INSTRUCTIONS TO FOLLOW:
Determine how many lines of the entries include the word "this", and report that number with no further text.

EXERCISE MATERIALS:
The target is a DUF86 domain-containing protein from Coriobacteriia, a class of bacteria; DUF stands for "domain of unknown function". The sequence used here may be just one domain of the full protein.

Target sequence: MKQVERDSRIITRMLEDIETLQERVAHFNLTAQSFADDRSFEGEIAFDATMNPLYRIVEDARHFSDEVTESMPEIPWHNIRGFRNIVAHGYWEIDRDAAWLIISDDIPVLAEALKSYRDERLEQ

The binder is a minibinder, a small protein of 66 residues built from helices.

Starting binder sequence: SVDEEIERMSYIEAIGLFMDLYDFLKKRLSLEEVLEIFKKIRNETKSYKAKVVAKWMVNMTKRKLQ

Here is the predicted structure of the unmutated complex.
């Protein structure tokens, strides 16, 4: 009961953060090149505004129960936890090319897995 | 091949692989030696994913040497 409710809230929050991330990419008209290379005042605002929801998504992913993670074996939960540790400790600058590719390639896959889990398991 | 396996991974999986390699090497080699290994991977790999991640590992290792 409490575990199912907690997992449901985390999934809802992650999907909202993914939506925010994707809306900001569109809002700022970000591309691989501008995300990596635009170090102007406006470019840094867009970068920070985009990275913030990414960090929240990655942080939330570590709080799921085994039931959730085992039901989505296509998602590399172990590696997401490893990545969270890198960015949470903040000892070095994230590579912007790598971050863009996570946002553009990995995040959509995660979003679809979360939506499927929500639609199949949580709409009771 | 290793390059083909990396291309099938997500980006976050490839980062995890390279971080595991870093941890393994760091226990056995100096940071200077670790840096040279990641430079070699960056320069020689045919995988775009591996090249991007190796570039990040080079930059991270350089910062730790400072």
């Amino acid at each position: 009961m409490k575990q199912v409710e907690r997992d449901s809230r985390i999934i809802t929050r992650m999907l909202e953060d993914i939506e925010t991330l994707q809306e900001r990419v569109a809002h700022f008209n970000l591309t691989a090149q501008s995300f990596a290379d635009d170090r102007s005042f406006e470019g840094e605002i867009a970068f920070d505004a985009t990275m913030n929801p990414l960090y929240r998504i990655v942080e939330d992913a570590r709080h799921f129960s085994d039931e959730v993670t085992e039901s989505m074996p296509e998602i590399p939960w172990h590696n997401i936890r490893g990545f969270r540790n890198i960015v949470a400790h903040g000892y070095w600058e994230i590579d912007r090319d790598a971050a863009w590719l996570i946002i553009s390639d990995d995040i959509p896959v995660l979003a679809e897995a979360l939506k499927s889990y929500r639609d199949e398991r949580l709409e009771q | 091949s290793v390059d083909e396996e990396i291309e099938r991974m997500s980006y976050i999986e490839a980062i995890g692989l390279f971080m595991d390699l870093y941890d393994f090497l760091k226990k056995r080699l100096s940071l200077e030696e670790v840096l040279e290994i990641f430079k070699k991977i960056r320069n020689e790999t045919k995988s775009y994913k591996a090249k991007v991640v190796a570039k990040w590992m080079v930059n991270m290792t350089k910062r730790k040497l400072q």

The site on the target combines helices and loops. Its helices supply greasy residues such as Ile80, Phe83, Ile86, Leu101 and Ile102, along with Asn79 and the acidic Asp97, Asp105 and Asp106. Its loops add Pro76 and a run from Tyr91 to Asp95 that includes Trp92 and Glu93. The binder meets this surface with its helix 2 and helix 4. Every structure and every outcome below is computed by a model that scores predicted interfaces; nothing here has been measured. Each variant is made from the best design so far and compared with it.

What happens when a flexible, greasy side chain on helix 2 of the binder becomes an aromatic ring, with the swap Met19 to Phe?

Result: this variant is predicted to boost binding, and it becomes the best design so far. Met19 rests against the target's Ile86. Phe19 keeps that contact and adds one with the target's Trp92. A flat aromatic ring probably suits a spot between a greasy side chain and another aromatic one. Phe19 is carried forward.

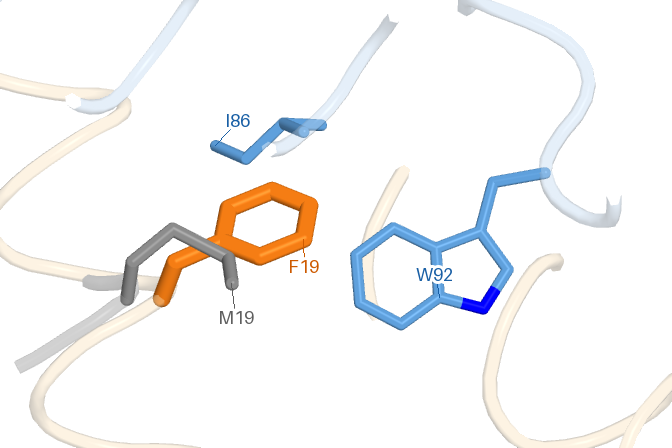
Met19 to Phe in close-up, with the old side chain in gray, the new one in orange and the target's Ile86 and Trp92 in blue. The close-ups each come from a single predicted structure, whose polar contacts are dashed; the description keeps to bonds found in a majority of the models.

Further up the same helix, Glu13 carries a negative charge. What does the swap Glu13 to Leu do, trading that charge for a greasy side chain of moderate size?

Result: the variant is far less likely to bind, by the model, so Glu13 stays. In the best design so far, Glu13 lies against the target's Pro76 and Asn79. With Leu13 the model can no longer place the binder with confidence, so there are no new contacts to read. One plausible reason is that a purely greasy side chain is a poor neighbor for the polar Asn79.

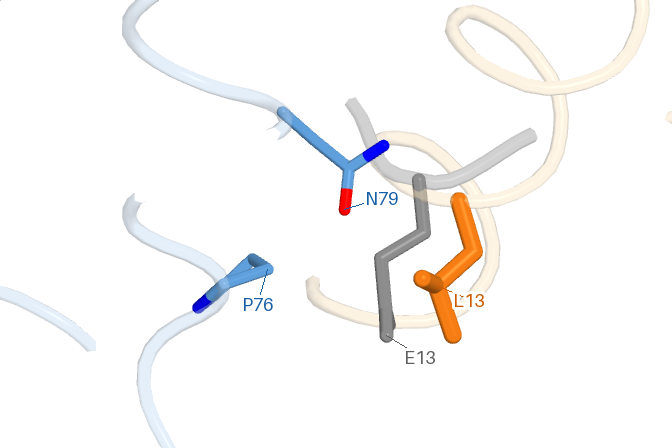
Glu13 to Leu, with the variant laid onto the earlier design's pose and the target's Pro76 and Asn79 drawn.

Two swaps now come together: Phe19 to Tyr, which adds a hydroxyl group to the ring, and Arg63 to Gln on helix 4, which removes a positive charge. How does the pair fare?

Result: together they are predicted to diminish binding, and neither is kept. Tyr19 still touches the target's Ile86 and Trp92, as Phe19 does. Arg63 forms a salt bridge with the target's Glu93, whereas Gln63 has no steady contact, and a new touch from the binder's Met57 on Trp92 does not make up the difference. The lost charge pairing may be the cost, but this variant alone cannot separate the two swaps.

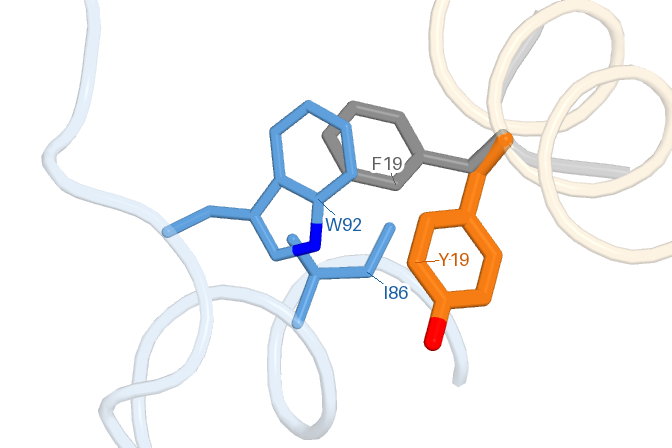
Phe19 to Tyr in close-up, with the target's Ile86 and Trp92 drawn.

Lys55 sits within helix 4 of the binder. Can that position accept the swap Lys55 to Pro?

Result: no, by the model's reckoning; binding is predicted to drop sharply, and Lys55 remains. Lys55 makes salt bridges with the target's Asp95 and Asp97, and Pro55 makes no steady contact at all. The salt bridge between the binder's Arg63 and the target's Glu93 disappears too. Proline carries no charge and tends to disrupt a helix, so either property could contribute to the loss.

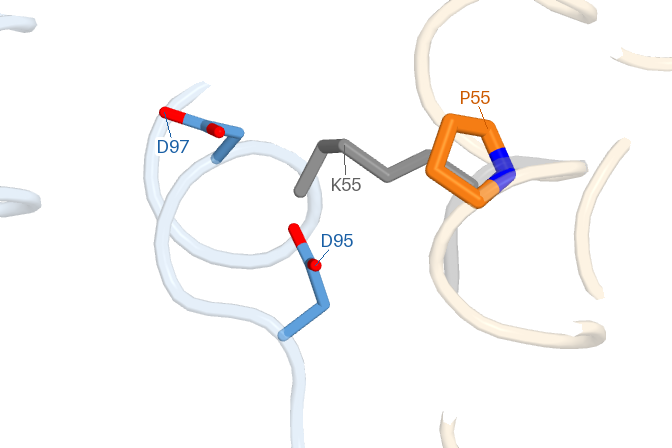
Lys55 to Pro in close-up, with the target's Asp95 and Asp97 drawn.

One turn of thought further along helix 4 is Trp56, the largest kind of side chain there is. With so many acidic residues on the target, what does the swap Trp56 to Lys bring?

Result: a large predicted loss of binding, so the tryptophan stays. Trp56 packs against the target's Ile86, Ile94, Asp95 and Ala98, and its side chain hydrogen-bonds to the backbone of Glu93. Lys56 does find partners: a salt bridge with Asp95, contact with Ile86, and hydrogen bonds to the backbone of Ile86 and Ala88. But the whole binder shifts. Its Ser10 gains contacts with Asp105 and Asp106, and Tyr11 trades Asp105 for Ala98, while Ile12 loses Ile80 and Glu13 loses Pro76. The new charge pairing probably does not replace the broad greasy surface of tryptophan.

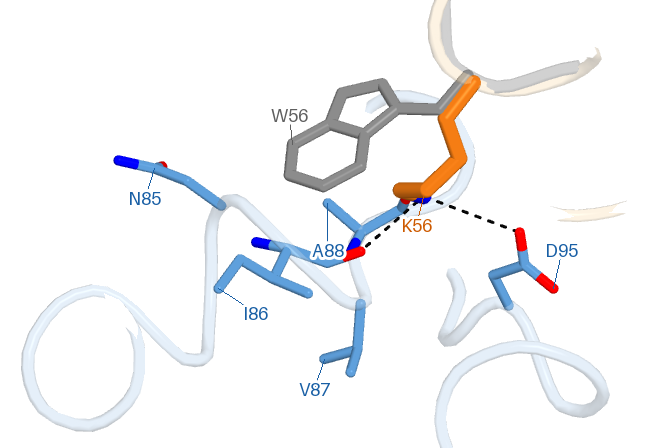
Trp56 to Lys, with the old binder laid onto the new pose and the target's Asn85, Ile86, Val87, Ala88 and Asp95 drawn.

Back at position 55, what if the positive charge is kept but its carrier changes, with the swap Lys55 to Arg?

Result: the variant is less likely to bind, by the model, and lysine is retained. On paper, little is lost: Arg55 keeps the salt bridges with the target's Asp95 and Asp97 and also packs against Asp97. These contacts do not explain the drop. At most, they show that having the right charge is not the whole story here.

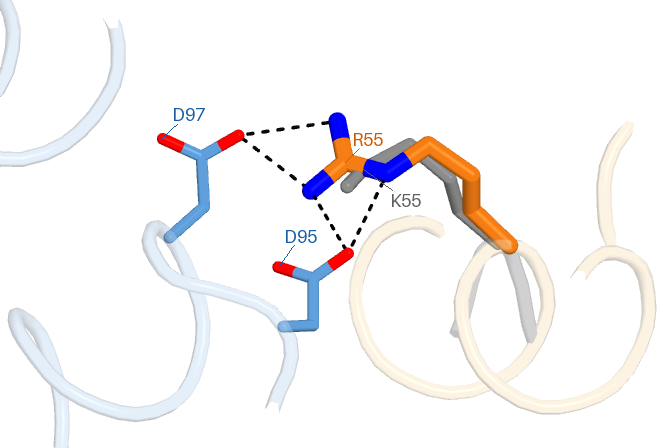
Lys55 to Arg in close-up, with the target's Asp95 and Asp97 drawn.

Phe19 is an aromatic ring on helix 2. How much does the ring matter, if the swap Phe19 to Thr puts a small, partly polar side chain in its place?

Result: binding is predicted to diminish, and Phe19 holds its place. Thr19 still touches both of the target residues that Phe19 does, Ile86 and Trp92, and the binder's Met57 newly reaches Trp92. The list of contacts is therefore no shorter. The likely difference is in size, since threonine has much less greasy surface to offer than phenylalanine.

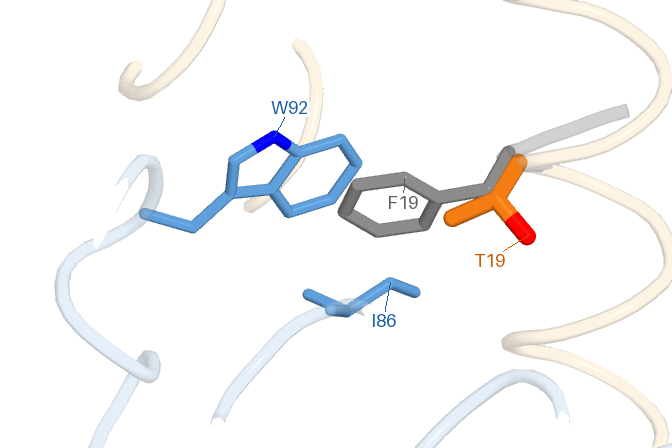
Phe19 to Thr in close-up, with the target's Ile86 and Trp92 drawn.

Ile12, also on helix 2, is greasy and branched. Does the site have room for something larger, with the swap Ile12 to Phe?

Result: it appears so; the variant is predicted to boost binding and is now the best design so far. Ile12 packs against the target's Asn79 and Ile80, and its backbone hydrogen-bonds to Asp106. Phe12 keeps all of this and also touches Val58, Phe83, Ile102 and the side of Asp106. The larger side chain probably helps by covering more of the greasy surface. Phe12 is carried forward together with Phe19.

PROBLEM SOLUTION:
4